*What the exercise asks*. All lines of the material that contain "gave" must be copied out.

===== Supplied data

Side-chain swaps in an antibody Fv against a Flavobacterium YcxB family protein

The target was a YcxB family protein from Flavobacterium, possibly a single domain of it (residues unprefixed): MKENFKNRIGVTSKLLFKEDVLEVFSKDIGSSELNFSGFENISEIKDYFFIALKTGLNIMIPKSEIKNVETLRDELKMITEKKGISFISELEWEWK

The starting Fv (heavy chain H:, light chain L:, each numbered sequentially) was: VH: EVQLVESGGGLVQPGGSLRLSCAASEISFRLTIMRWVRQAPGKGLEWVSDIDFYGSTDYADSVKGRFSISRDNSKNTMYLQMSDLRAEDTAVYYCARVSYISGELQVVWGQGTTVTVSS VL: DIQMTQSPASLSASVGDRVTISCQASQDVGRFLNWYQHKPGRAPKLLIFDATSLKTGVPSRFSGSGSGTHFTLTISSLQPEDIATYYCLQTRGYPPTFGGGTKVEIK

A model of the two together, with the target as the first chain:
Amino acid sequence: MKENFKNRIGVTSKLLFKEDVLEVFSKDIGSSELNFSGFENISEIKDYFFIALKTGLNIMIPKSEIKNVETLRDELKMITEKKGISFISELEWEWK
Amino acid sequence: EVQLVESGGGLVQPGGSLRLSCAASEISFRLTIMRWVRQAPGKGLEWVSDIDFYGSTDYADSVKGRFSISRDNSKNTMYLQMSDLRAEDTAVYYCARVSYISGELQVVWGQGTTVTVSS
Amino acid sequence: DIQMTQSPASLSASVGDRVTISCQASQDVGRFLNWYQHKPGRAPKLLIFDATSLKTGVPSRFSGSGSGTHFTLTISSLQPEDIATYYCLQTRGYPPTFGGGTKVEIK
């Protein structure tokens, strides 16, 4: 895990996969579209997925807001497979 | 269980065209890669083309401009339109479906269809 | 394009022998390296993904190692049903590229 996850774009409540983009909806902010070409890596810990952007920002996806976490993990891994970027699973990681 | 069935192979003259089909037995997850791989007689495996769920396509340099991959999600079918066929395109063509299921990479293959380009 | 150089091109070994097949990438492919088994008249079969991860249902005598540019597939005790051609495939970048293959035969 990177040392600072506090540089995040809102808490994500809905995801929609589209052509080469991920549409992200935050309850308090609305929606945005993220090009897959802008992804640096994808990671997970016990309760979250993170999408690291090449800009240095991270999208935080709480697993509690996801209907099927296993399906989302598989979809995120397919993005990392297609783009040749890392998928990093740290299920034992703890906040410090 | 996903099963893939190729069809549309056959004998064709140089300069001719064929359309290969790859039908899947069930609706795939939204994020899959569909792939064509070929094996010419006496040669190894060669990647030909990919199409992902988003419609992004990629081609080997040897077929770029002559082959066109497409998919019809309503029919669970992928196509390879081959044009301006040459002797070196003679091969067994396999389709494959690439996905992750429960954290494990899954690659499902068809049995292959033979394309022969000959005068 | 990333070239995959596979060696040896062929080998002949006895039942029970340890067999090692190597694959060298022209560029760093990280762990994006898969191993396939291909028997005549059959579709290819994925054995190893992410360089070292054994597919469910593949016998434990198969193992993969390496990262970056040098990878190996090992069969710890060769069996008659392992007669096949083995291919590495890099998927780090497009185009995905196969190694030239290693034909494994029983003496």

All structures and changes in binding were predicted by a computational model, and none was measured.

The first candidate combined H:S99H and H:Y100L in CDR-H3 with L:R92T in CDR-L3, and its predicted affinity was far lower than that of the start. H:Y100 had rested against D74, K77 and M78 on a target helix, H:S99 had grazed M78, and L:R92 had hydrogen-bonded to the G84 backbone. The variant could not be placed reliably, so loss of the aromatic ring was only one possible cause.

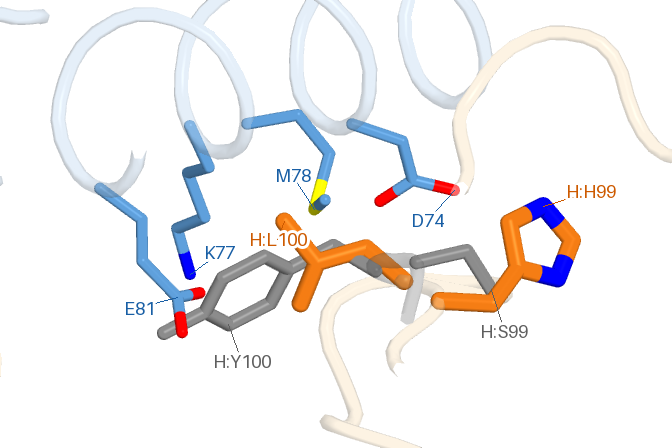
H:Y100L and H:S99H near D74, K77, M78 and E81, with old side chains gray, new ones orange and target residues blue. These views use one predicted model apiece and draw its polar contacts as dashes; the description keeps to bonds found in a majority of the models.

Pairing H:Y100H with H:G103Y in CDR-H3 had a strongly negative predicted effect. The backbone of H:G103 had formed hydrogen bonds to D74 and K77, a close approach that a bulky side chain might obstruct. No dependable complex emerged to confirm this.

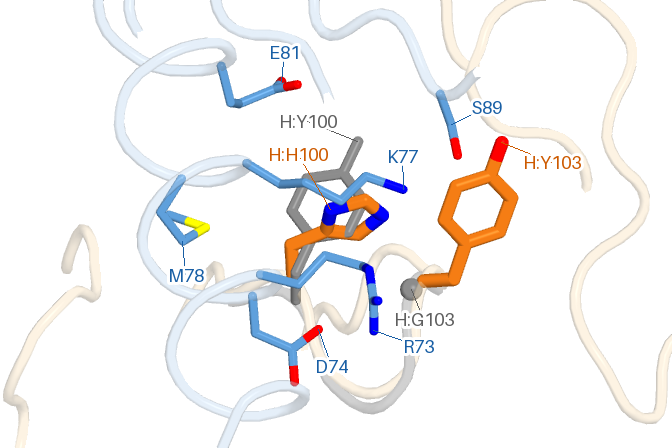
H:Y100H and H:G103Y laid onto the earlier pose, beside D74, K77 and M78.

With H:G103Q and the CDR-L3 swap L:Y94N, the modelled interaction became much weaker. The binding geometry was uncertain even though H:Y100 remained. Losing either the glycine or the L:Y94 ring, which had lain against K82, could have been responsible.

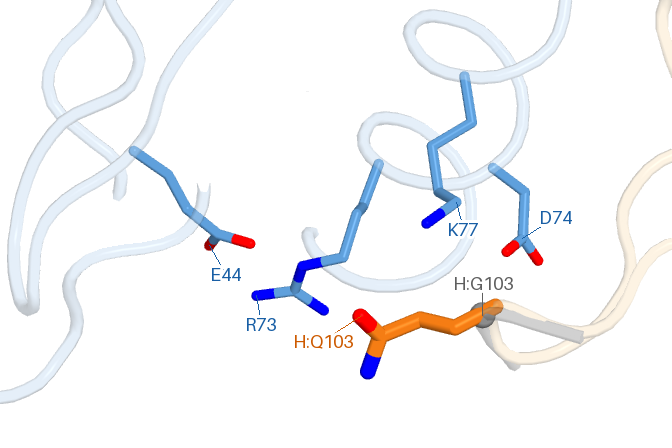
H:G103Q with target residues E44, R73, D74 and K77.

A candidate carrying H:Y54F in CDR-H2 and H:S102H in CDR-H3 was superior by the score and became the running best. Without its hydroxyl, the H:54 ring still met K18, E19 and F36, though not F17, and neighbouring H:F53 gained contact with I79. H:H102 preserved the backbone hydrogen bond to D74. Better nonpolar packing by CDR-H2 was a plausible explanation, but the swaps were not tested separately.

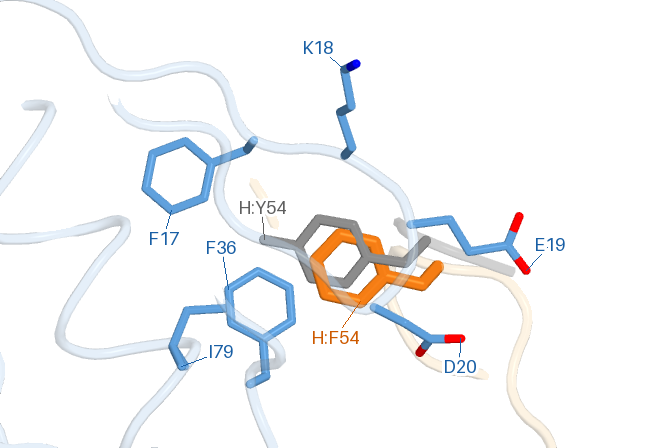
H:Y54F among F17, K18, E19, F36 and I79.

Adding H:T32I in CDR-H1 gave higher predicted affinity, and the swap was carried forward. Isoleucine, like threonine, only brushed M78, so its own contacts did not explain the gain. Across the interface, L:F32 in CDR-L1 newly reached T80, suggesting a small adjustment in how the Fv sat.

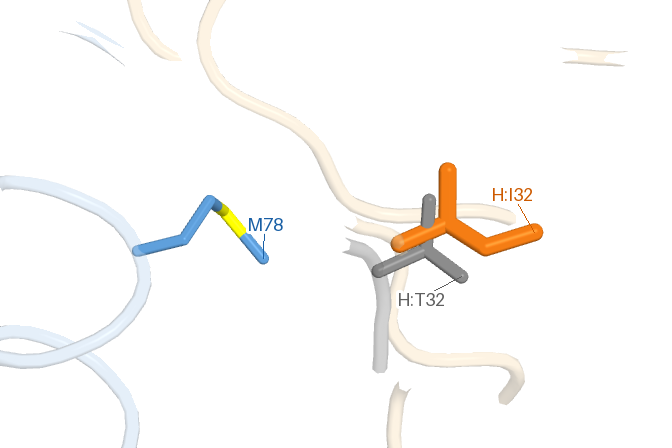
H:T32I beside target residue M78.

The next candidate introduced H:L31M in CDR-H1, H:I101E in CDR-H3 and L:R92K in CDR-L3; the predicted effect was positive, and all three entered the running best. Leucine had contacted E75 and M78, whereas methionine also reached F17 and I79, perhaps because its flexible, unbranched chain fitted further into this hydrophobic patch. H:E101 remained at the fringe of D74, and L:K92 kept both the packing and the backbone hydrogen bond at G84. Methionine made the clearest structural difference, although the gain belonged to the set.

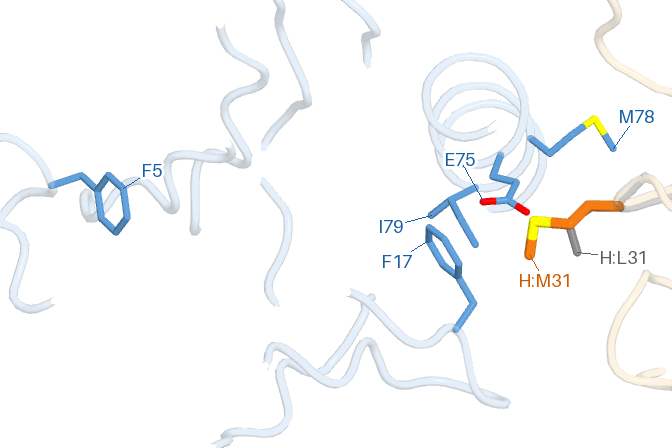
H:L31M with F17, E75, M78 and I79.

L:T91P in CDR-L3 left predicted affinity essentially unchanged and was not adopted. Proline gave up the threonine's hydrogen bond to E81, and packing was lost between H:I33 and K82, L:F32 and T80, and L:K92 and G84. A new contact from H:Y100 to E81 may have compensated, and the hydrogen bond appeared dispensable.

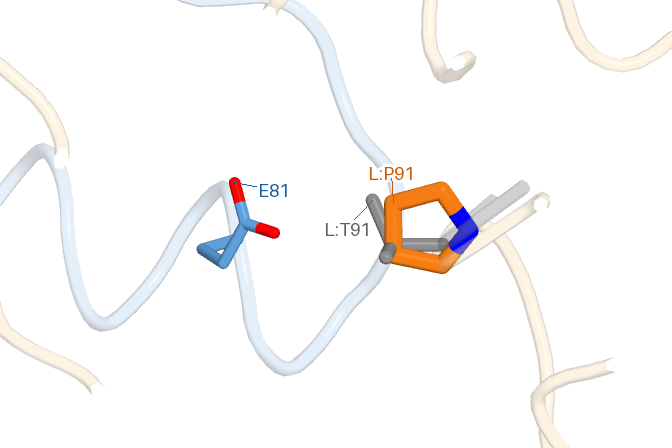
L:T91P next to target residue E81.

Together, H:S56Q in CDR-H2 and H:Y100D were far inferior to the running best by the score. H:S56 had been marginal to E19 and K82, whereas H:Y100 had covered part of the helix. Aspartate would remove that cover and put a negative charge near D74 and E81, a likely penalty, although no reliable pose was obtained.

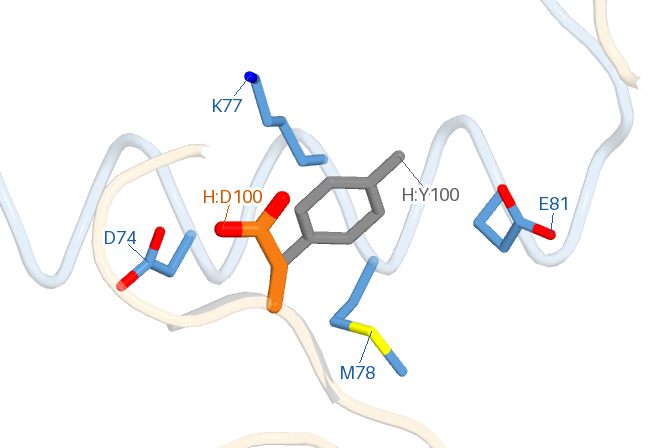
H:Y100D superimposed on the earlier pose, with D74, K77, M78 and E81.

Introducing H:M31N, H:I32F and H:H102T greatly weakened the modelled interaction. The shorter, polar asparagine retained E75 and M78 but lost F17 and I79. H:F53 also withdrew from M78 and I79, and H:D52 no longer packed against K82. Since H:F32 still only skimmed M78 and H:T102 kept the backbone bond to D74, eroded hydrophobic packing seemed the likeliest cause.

==========

*Response to this task*.
Adding H:T32I in CDR-H1 gave higher predicted affinity, and the swap was carried forward. Isoleucine, like threonine, only brushed M78, so its own contacts did not explain the gain. Across the interface, L:F32 in CDR-L1 newly reached T80, suggesting a small adjustment in how the Fv sat.
L:T91P in CDR-L3 left predicted affinity essentially unchanged and was not adopted. Proline gave up the threonine's hydrogen bond to E81, and packing was lost between H:I33 and K82, L:F32 and T80, and L:K92 and G84. A new contact from H:Y100 to E81 may have compensated, and the hydrogen bond appeared dispensable.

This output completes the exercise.